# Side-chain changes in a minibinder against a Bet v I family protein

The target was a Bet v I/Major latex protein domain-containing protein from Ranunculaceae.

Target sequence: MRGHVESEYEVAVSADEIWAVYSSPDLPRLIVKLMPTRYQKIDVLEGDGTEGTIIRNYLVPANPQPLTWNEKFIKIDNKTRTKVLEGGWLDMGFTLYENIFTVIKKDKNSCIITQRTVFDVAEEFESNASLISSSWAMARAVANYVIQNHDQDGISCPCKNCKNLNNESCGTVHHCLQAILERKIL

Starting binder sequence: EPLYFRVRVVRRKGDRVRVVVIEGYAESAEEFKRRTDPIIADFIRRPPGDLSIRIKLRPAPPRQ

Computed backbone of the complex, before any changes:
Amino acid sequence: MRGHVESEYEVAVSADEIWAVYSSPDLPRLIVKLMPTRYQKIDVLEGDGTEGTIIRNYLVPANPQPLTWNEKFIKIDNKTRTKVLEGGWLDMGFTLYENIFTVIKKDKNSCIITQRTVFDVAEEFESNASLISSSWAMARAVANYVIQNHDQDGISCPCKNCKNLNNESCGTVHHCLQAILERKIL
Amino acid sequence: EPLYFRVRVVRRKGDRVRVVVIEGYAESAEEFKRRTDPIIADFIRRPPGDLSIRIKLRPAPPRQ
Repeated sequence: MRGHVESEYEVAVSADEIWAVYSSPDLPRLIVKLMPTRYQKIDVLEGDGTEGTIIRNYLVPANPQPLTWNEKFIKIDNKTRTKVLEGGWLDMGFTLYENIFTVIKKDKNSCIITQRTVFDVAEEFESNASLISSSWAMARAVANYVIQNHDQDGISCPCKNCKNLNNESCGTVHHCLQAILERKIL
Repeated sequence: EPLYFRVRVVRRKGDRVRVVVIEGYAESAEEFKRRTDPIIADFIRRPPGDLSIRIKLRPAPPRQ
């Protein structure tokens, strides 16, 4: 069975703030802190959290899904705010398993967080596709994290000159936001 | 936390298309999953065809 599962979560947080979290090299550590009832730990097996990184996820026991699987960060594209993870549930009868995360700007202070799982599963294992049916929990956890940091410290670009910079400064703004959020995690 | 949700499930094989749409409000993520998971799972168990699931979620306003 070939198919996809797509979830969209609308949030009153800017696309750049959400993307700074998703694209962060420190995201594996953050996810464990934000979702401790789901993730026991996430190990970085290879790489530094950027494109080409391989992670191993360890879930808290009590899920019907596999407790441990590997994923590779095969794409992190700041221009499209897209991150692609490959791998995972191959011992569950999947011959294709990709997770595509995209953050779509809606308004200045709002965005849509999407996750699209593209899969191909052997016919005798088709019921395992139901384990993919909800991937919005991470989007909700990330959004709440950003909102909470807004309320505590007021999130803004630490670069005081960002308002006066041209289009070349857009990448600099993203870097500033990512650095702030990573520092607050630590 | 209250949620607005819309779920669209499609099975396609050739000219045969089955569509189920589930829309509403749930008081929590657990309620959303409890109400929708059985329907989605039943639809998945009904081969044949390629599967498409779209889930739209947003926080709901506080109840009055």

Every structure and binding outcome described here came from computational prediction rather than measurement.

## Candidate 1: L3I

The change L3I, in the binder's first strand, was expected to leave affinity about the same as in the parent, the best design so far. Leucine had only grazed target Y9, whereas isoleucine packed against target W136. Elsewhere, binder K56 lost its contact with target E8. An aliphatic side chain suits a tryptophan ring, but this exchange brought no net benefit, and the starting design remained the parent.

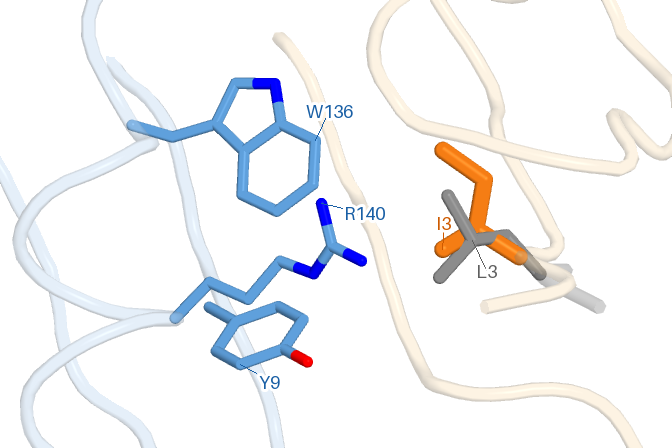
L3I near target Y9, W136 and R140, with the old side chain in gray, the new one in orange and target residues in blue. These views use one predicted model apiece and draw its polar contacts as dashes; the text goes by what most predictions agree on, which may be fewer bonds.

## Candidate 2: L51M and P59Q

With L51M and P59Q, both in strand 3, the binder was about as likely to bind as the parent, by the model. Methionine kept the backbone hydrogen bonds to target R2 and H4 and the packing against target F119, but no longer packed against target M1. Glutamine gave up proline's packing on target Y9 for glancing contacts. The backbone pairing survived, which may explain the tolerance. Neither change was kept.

____

## Assigned task
Extract from the material all lines containing the string "Candidate".

## Written response
## Candidate 1: L3I
## Candidate 2: L51M and P59Q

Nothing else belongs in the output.